## Instructions to follow:
Without the pictures, give the entries below again exactly as written.

────────────────────

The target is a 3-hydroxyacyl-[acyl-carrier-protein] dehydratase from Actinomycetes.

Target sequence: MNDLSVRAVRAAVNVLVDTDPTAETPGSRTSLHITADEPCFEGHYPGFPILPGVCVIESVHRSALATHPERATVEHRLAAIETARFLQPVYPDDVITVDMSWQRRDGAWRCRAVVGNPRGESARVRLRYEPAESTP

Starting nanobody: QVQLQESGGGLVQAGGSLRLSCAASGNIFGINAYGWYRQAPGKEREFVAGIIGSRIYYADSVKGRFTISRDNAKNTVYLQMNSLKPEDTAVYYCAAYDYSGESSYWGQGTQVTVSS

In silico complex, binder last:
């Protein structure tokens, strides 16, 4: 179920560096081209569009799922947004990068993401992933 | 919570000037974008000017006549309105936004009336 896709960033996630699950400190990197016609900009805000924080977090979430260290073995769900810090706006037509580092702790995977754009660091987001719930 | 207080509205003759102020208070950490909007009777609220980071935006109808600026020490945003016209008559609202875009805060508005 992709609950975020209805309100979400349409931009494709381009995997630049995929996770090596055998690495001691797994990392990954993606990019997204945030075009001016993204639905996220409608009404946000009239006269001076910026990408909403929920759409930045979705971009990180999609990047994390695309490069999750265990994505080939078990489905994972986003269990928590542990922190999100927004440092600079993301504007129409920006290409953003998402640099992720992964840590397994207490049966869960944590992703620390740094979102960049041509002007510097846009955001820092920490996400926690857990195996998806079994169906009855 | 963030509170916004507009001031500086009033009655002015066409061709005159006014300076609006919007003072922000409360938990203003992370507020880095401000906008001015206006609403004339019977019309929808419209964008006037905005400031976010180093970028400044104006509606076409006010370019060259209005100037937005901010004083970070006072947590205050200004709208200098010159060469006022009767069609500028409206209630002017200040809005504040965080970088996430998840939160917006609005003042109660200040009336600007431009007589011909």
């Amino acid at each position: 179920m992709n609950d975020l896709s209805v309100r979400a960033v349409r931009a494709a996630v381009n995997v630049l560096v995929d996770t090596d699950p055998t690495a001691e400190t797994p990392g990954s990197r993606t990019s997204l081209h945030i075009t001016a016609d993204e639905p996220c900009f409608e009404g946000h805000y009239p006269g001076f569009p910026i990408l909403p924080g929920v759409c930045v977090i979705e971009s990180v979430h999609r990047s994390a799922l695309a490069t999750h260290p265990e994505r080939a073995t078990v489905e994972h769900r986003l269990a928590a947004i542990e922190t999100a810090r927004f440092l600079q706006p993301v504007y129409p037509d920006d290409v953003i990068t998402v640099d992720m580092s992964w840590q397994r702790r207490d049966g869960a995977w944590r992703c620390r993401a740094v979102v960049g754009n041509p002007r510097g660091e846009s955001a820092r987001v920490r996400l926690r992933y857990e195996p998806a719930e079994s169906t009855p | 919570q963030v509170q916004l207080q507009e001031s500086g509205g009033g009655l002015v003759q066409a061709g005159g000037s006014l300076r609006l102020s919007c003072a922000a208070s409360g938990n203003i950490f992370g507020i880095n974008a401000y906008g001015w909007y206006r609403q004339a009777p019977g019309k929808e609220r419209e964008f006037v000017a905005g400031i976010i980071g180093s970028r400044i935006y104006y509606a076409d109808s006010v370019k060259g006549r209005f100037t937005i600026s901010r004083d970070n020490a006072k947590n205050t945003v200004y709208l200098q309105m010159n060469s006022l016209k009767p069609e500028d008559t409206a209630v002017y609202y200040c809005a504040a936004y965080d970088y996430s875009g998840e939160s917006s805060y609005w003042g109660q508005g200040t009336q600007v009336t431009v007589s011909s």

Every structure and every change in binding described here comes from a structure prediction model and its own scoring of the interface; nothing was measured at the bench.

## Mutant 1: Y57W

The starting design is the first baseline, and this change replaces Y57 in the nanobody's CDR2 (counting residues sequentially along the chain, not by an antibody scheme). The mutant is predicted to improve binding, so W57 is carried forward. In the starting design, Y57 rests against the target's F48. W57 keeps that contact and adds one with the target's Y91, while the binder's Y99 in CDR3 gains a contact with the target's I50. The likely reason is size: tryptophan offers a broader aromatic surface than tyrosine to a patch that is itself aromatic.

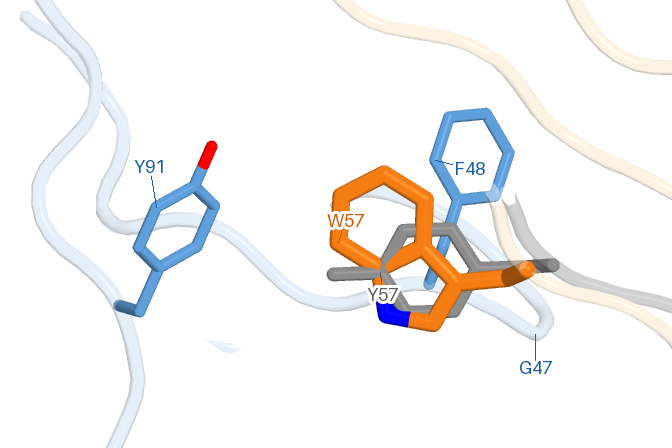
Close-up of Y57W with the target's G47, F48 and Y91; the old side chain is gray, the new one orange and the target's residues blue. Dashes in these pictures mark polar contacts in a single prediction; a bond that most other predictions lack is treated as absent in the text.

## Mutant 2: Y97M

────────────────────

## Response below:
The target is a 3-hydroxyacyl-[acyl-carrier-protein] dehydratase from Actinomycetes.

Target sequence: MNDLSVRAVRAAVNVLVDTDPTAETPGSRTSLHITADEPCFEGHYPGFPILPGVCVIESVHRSALATHPERATVEHRLAAIETARFLQPVYPDDVITVDMSWQRRDGAWRCRAVVGNPRGESARVRLRYEPAESTP

Starting nanobody: QVQLQESGGGLVQAGGSLRLSCAASGNIFGINAYGWYRQAPGKEREFVAGIIGSRIYYADSVKGRFTISRDNAKNTVYLQMNSLKPEDTAVYYCAAYDYSGESSYWGQGTQVTVSS

In silico complex, binder last:
């Protein structure tokens, strides 16, 4: 179920560096081209569009799922947004990068993401992933 | 919570000037974008000017006549309105936004009336 896709960033996630699950400190990197016609900009805000924080977090979430260290073995769900810090706006037509580092702790995977754009660091987001719930 | 207080509205003759102020208070950490909007009777609220980071935006109808600026020490945003016209008559609202875009805060508005 992709609950975020209805309100979400349409931009494709381009995997630049995929996770090596055998690495001691797994990392990954993606990019997204945030075009001016993204639905996220409608009404946000009239006269001076910026990408909403929920759409930045979705971009990180999609990047994390695309490069999750265990994505080939078990489905994972986003269990928590542990922190999100927004440092600079993301504007129409920006290409953003998402640099992720992964840590397994207490049966869960944590992703620390740094979102960049041509002007510097846009955001820092920490996400926690857990195996998806079994169906009855 | 963030509170916004507009001031500086009033009655002015066409061709005159006014300076609006919007003072922000409360938990203003992370507020880095401000906008001015206006609403004339019977019309929808419209964008006037905005400031976010180093970028400044104006509606076409006010370019060259209005100037937005901010004083970070006072947590205050200004709208200098010159060469006022009767069609500028409206209630002017200040809005504040965080970088996430998840939160917006609005003042109660200040009336600007431009007589011909």
């Amino acid at each position: 179920m992709n609950d975020l896709s209805v309100r979400a960033v349409r931009a494709a996630v381009n995997v630049l560096v995929d996770t090596d699950p055998t690495a001691e400190t797994p990392g990954s990197r993606t990019s997204l081209h945030i075009t001016a016609d993204e639905p996220c900009f409608e009404g946000h805000y009239p006269g001076f569009p910026i990408l909403p924080g929920v759409c930045v977090i979705e971009s990180v979430h999609r990047s994390a799922l695309a490069t999750h260290p265990e994505r080939a073995t078990v489905e994972h769900r986003l269990a928590a947004i542990e922190t999100a810090r927004f440092l600079q706006p993301v504007y129409p037509d920006d290409v953003i990068t998402v640099d992720m580092s992964w840590q397994r702790r207490d049966g869960a995977w944590r992703c620390r993401a740094v979102v960049g754009n041509p002007r510097g660091e846009s955001a820092r987001v920490r996400l926690r992933y857990e195996p998806a719930e079994s169906t009855p | 919570q963030v509170q916004l207080q507009e001031s500086g509205g009033g009655l002015v003759q066409a061709g005159g000037s006014l300076r609006l102020s919007c003072a922000a208070s409360g938990n203003i950490f992370g507020i880095n974008a401000y906008g001015w909007y206006r609403q004339a009777p019977g019309k929808e609220r419209e964008f006037v000017a905005g400031i976010i980071g180093s970028r400044i935006y104006y509606a076409d109808s006010v370019k060259g006549r209005f100037t937005i600026s901010r004083d970070n020490a006072k947590n205050t945003v200004y709208l200098q309105m010159n060469s006022l016209k009767p069609e500028d008559t409206a209630v002017y609202y200040c809005a504040a936004y965080d970088y996430s875009g998840e939160s917006s805060y609005w003042g109660q508005g200040t009336q600007v009336t431009v007589s011909s």

Every structure and every change in binding described here comes from a structure prediction model and its own scoring of the interface; nothing was measured at the bench.

## Mutant 1: Y57W

The starting design is the first baseline, and this change replaces Y57 in the nanobody's CDR2 (counting residues sequentially along the chain, not by an antibody scheme). The mutant is predicted to improve binding, so W57 is carried forward. In the starting design, Y57 rests against the target's F48. W57 keeps that contact and adds one with the target's Y91, while the binder's Y99 in CDR3 gains a contact with the target's I50. The likely reason is size: tryptophan offers a broader aromatic surface than tyrosine to a patch that is itself aromatic.

Close-up of Y57W with the target's G47, F48 and Y91; the old side chain is gray, the new one orange and the target's residues blue. Dashes in these pictures mark polar contacts in a single prediction; a bond that most other predictions lack is treated as absent in the text.

## Mutant 2: Y97M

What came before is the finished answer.